§ **ACTIVITY**:
Please output exactly the lines below, starting at the line that has "D114E is shown" and ending at the line that has "D108Y is shown", both included; leave out all pictures and include nothing else.

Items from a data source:
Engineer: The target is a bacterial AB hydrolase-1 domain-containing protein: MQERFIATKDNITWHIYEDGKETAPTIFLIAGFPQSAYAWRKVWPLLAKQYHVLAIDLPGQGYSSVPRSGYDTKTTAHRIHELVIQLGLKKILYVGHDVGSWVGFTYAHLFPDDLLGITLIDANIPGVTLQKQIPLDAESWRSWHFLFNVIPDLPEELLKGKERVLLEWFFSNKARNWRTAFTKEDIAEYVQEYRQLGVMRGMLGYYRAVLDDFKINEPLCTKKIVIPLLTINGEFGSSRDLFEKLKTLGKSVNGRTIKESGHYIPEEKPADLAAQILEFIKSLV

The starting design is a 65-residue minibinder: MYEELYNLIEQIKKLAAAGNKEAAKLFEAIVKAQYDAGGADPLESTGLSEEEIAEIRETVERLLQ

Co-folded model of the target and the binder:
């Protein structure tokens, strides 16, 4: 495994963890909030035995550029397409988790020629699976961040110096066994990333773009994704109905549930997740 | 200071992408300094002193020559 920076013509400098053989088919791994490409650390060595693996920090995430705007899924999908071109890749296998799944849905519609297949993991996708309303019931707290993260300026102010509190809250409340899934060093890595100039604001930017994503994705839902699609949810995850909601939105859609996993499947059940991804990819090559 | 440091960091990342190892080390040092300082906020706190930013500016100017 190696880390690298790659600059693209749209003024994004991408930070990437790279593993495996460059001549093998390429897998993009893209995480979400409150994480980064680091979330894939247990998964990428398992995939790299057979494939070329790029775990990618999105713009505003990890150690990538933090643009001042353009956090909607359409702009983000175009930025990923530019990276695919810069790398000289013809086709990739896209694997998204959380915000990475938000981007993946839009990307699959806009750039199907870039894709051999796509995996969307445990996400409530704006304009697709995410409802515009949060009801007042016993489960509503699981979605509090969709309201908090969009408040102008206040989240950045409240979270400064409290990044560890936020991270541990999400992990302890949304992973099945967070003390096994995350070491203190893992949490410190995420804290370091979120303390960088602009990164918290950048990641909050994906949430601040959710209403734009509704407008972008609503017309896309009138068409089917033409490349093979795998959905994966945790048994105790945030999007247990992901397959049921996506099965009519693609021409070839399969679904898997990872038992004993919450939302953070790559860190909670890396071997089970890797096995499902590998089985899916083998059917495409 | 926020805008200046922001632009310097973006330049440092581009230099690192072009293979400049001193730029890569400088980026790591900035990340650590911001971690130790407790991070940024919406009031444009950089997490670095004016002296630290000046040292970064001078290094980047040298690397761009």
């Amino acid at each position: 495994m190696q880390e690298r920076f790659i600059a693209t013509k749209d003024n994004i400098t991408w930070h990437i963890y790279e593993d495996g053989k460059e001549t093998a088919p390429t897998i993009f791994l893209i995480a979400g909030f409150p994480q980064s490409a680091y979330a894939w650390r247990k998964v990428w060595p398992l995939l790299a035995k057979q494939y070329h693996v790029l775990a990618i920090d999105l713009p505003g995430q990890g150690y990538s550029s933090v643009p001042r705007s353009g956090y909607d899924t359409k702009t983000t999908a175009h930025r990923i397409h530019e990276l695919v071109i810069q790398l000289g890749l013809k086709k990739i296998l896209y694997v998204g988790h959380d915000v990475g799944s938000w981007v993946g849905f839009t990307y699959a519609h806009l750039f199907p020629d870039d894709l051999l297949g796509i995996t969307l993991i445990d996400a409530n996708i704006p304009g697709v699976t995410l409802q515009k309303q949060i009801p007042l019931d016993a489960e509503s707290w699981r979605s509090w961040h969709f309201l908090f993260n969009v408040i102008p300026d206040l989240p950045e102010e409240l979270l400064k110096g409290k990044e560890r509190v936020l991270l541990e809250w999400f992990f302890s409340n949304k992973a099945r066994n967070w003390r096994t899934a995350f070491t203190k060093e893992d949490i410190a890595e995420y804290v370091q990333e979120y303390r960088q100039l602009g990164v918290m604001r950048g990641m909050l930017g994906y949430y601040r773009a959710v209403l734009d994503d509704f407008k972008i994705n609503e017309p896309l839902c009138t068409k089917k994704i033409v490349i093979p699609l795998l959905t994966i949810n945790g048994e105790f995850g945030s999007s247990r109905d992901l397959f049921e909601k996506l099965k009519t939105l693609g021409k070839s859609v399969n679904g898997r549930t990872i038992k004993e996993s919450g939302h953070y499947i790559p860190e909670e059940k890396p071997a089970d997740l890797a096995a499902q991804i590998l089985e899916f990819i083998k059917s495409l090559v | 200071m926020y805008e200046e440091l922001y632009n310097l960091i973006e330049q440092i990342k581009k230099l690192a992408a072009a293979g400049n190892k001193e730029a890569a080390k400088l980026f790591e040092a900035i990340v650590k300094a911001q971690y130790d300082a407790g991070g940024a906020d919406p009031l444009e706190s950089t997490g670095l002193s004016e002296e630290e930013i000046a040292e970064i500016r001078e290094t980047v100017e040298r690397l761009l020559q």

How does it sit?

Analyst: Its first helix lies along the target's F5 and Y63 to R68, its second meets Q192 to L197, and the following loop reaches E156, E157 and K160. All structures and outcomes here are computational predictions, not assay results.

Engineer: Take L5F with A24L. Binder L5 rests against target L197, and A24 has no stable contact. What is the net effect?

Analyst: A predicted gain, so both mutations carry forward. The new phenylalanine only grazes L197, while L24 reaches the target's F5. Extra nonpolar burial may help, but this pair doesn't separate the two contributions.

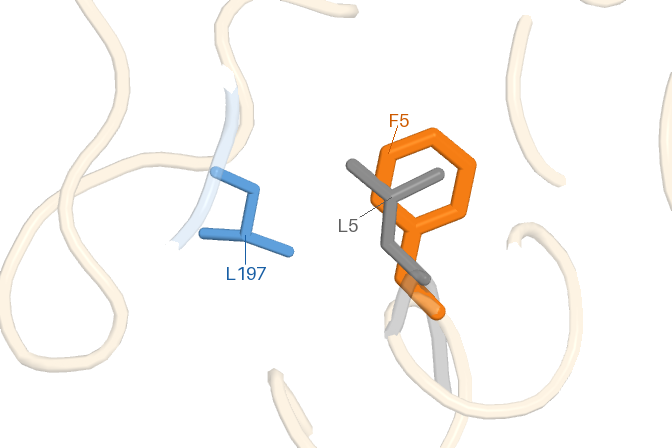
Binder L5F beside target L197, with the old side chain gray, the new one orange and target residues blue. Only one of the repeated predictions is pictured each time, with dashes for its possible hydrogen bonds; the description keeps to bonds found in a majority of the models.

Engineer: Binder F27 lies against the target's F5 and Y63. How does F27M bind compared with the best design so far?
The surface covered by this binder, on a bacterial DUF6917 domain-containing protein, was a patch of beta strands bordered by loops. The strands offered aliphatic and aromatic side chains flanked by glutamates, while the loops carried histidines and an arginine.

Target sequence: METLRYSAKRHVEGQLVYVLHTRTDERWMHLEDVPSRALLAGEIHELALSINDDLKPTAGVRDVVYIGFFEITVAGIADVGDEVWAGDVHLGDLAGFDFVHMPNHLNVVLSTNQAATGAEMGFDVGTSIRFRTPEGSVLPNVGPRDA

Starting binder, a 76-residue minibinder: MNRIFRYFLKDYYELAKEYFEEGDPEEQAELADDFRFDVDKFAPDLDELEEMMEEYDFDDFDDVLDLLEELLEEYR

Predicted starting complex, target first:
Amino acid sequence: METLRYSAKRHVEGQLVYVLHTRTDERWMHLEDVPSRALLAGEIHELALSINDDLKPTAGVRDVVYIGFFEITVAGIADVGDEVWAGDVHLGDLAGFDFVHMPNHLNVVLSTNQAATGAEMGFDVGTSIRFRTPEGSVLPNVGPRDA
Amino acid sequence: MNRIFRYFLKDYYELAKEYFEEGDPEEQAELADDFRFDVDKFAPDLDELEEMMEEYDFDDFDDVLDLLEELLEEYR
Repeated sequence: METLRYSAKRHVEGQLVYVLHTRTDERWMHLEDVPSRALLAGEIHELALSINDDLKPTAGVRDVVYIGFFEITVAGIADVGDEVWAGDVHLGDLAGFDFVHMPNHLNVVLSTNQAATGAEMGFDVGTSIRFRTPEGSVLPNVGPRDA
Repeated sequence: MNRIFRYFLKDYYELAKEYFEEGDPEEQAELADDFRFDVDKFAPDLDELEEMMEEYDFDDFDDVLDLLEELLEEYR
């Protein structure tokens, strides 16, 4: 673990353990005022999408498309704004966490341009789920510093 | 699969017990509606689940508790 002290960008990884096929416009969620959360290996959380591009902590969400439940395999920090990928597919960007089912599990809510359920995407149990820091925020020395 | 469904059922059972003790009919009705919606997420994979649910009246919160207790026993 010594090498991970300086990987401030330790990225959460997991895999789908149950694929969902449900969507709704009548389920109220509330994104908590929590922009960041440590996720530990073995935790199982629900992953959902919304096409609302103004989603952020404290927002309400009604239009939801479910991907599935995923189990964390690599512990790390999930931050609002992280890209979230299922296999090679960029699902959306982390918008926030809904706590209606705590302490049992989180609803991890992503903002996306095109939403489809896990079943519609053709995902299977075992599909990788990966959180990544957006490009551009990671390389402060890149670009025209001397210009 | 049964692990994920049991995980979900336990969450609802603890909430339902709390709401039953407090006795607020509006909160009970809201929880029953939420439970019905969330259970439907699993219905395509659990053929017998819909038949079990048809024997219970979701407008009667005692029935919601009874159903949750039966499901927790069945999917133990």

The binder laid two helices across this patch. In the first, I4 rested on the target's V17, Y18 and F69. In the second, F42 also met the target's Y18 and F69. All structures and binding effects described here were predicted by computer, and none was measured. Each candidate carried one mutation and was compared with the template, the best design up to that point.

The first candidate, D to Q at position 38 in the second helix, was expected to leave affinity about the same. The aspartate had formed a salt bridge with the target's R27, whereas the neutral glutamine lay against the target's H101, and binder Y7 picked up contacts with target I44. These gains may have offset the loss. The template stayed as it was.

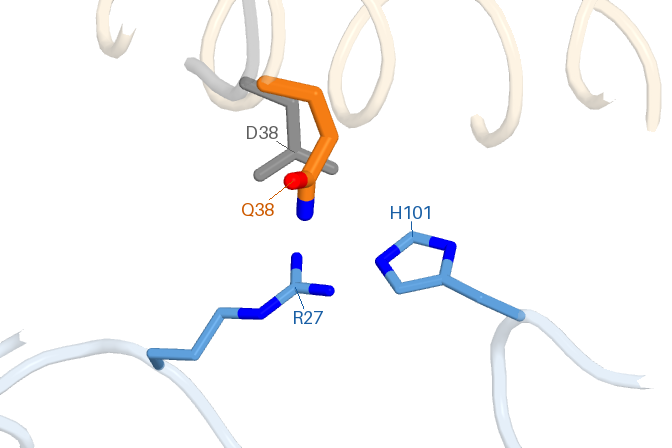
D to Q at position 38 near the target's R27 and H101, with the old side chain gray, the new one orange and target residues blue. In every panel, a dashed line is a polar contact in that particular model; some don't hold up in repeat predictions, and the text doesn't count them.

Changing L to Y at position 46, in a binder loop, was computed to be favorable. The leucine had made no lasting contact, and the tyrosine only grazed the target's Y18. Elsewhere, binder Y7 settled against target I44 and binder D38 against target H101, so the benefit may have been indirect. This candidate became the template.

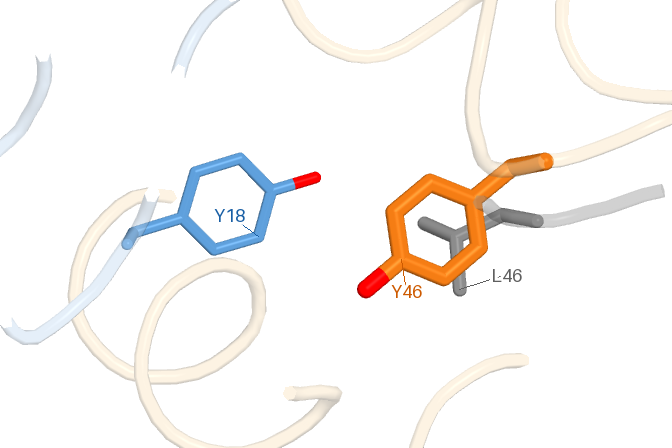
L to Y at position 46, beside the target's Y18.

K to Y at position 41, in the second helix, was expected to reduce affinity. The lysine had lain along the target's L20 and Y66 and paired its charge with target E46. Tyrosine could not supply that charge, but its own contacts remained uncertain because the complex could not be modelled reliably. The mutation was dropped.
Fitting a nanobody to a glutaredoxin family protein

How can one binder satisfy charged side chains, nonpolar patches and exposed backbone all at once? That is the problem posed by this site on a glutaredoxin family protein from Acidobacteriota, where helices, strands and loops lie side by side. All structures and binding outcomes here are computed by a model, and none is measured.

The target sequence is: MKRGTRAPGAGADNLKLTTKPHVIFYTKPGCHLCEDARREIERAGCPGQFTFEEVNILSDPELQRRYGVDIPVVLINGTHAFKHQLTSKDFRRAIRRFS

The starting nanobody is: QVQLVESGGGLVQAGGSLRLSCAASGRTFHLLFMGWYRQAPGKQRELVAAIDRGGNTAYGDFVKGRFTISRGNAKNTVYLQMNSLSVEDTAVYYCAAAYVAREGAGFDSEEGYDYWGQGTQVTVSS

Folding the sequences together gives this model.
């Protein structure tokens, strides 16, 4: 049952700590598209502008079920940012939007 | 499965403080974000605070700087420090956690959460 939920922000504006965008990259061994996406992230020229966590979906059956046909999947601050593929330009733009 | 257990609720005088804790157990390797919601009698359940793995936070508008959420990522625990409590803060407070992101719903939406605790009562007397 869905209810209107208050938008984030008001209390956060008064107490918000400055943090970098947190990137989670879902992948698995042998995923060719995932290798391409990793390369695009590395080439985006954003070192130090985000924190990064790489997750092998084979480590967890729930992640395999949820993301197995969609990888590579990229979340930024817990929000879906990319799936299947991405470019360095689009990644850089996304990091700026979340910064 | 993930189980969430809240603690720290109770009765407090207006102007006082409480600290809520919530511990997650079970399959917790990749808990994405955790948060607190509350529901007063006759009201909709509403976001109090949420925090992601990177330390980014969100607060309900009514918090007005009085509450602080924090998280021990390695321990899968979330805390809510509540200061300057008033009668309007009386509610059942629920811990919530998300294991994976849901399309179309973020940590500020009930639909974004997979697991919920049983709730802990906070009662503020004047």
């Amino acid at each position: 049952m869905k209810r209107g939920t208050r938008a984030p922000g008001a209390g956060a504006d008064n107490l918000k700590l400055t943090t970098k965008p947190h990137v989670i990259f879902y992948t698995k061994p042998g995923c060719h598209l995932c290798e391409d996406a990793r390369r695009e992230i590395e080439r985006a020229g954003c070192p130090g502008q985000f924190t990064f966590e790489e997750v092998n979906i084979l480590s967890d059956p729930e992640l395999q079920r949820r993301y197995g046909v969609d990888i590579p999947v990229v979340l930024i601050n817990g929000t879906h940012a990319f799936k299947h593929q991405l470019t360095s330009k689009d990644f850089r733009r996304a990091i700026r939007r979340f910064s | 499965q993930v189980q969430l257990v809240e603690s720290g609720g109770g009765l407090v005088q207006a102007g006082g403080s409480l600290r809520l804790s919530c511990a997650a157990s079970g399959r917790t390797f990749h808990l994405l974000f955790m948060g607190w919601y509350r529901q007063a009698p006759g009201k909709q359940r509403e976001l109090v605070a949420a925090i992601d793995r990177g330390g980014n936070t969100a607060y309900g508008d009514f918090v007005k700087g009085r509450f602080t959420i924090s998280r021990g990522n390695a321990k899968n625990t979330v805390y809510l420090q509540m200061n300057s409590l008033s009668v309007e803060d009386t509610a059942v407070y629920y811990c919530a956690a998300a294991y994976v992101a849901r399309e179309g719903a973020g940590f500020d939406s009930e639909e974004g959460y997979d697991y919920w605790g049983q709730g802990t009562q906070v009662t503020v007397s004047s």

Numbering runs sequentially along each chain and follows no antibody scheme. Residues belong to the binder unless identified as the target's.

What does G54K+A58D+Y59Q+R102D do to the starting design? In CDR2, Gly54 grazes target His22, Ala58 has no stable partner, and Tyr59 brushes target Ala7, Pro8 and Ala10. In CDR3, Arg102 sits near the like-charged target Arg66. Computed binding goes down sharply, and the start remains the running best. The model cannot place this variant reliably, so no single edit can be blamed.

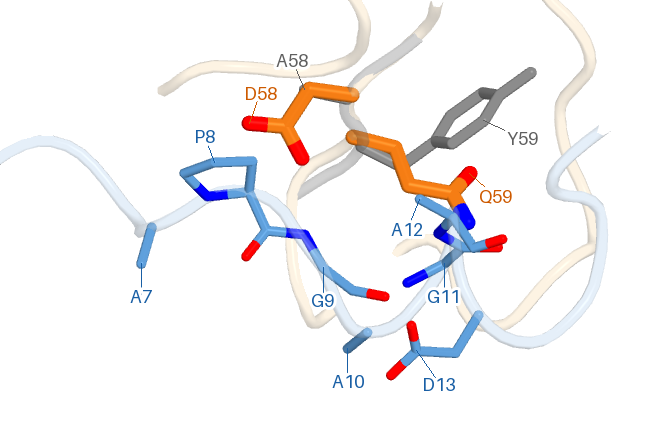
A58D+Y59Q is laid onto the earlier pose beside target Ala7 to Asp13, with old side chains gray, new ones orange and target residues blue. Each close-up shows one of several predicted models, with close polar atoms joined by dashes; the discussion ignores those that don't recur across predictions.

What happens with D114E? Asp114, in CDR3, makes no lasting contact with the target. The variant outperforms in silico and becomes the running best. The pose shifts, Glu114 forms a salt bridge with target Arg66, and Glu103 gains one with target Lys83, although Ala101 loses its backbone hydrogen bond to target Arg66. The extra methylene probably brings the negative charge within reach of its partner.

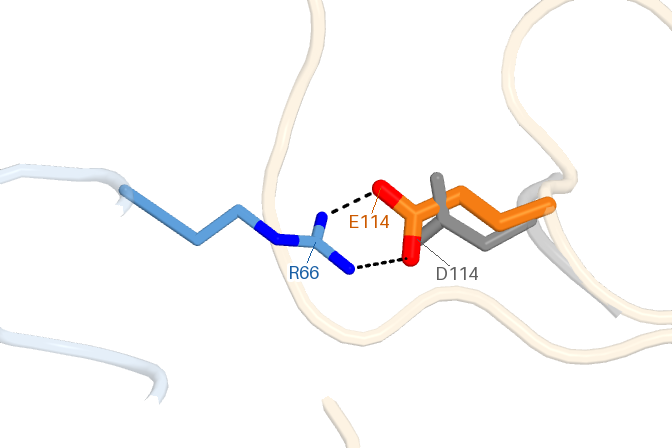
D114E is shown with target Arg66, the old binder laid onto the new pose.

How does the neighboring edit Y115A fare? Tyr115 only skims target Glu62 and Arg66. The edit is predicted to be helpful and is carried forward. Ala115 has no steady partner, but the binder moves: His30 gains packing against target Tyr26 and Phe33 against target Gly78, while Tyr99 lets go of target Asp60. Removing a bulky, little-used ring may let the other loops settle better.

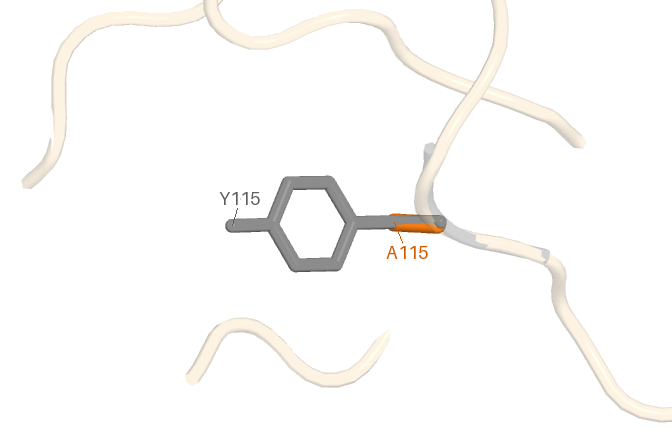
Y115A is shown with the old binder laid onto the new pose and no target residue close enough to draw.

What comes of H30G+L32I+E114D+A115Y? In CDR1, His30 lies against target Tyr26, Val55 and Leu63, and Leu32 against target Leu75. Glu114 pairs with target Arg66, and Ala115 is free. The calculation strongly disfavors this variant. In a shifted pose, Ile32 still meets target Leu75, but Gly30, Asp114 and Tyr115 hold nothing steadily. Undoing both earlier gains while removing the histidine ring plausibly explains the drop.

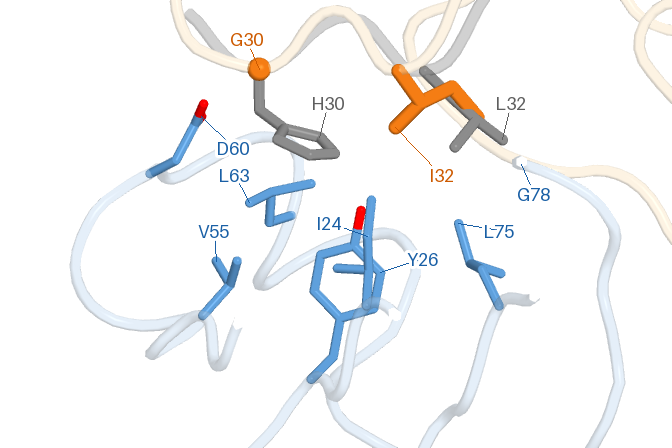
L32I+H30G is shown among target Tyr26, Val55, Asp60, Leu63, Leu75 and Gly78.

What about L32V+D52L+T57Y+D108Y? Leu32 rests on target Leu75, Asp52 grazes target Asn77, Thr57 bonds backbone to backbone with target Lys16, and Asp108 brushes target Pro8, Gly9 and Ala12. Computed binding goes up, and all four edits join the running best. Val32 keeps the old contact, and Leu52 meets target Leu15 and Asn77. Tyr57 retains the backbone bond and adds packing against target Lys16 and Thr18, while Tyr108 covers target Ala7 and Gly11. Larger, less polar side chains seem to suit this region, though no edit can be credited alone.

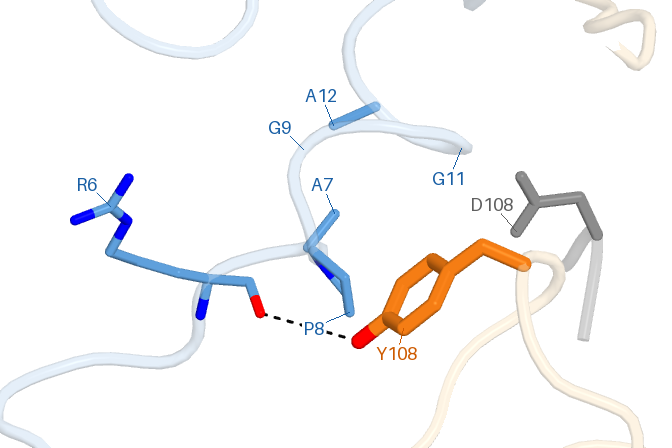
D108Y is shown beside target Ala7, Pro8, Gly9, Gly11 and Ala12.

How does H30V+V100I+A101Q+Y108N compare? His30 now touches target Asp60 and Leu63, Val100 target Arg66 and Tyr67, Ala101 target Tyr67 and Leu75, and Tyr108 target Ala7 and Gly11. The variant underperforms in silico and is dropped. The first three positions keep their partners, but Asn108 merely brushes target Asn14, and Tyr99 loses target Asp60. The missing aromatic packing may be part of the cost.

§ **ANSWER BOX**:
D114E is shown with target Arg66, the old binder laid onto the new pose.

How does the neighboring edit Y115A fare? Tyr115 only skims target Glu62 and Arg66. The edit is predicted to be helpful and is carried forward. Ala115 has no steady partner, but the binder moves: His30 gains packing against target Tyr26 and Phe33 against target Gly78, while Tyr99 lets go of target Asp60. Removing a bulky, little-used ring may let the other loops settle better.

Y115A is shown with the old binder laid onto the new pose and no target residue close enough to draw.

What comes of H30G+L32I+E114D+A115Y? In CDR1, His30 lies against target Tyr26, Val55 and Leu63, and Leu32 against target Leu75. Glu114 pairs with target Arg66, and Ala115 is free. The calculation strongly disfavors this variant. In a shifted pose, Ile32 still meets target Leu75, but Gly30, Asp114 and Tyr115 hold nothing steadily. Undoing both earlier gains while removing the histidine ring plausibly explains the drop.

L32I+H30G is shown among target Tyr26, Val55, Asp60, Leu63, Leu75 and Gly78.

What about L32V+D52L+T57Y+D108Y? Leu32 rests on target Leu75, Asp52 grazes target Asn77, Thr57 bonds backbone to backbone with target Lys16, and Asp108 brushes target Pro8, Gly9 and Ala12. Computed binding goes up, and all four edits join the running best. Val32 keeps the old contact, and Leu52 meets target Leu15 and Asn77. Tyr57 retains the backbone bond and adds packing against target Lys16 and Thr18, while Tyr108 covers target Ala7 and Gly11. Larger, less polar side chains seem to suit this region, though no edit can be credited alone.

D108Y is shown beside target Ala7, Pro8, Gly9, Gly11 and Ala12.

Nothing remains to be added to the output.